Antonio Cordón García (1895 in Seville - 1969) was a Spanish soldier, born in Sevilla, who commanded during the Spanish Civil War.

==Early life==
As a career soldier as an artilleryman in the Spanish Army, he passed into the reserves in 1932, but reenlisted into active duty upon the beginning of the Spanish Civil War to join the Republican cause. He was a key entity in the conversion of the Popular Front's militias into a disciplined standing army, the Spanish Republican Army, able to fight Franco's Nationalist Front.

==Spanish Civil War==
His career was brilliant and was parallel to his promotions in the Communist Party, being promoted to undersecretary of Defense and achieving a close relationship with Prime Minister Juan Negrín until he was finally promoted to the position of general, in March 1939.

He participated in many of the battles in the major theaters of wars, including the Siege of the Santa María de la Cabeza Sanctuary, in Teruel, and the Battle of Belchite, in 1938. On 1937 he was the chief of staff of the Army of the East.

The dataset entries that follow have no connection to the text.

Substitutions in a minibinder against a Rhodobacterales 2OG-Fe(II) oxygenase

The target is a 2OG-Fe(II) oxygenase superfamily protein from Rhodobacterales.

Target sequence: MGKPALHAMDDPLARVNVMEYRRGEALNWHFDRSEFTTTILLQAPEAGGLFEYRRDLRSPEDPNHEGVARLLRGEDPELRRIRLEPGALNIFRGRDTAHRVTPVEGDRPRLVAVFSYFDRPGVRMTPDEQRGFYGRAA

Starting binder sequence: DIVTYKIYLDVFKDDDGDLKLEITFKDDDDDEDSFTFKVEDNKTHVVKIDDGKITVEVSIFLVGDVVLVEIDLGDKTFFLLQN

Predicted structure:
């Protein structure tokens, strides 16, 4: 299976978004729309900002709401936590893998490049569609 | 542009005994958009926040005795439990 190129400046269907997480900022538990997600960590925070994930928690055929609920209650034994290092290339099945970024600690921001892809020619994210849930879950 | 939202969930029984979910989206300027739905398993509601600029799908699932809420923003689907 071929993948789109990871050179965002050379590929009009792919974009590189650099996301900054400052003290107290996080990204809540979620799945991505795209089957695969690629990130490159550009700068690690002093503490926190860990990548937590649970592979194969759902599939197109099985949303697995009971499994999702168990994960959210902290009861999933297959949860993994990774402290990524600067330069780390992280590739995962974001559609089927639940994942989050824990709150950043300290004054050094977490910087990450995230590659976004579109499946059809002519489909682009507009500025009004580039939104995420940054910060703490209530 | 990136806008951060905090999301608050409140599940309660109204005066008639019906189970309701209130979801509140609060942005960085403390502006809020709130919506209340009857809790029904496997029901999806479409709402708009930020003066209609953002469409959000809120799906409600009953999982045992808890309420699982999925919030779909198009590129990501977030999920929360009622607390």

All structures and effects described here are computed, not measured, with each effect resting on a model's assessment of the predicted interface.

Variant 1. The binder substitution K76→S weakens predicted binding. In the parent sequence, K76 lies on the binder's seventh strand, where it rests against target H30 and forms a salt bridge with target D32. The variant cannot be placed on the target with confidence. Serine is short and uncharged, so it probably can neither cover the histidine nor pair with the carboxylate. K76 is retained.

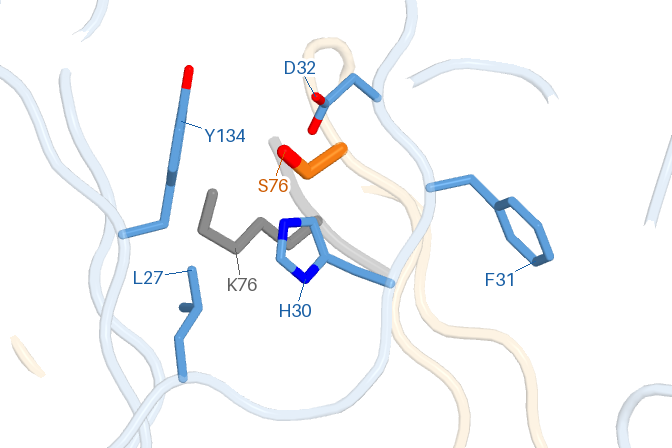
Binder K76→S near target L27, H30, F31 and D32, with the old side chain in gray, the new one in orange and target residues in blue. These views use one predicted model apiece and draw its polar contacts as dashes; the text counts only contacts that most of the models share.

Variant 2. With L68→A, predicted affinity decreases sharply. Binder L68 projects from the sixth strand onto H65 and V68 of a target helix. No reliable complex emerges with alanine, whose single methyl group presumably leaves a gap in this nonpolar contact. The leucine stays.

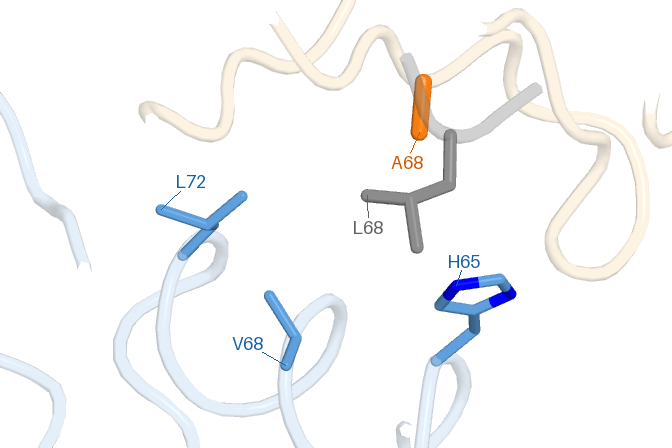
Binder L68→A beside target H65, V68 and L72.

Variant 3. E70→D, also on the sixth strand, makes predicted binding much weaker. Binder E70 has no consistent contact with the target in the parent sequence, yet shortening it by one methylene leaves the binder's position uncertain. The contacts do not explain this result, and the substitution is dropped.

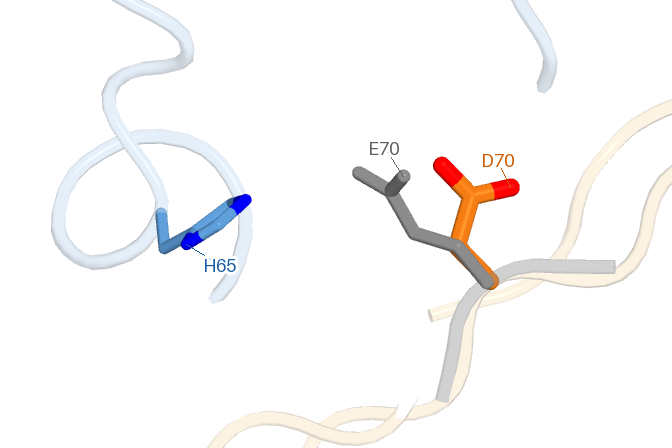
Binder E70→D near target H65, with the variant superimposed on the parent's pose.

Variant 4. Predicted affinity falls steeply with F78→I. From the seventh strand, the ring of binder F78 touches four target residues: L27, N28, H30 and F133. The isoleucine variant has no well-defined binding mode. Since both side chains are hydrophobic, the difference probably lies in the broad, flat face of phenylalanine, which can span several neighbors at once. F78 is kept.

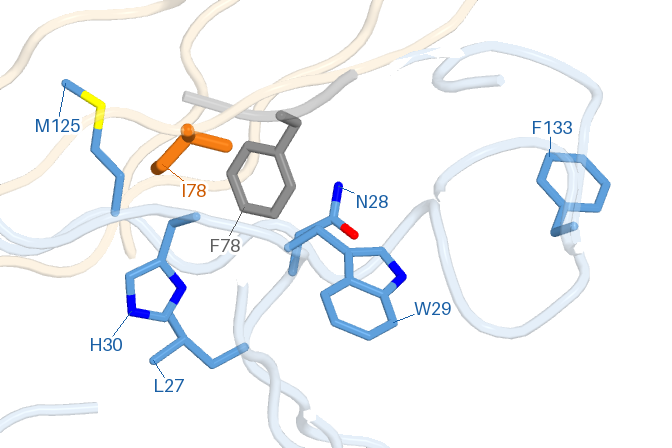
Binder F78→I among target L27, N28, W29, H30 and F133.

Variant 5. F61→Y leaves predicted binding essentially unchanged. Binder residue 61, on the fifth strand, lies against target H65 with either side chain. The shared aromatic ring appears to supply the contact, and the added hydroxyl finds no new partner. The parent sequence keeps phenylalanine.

Antonio Cordón also actively contacted with the Soviet Union over the provision of war materials, including T-26 light tanks and Polikarpov I-16s. Finalizing the war, Antonio Cordón immigrated to the Soviet Union and formed part of the Central Committee of the Communist Party, working closely with Dolores Ibárruri and Santiago Carrillo, who he coincided in Paris with for a short while. He also had close relations with figures such as Rafael Alberti and Teresa León. After Casado's coup, on 6 March 1939 he fled Spain from the Monòver aerodrome with Negrín and Ibárruri.

==Exile==
Despite having a wife and seven children in Spain, he never married again but had another child. In the Soviet Union, he wrote his memoirs Trayectoria. He died in Rome in 1968. After the death of the dictator Francisco Franco in 1975 and the change of the political situation in Spain, his remains were transferred to Spain.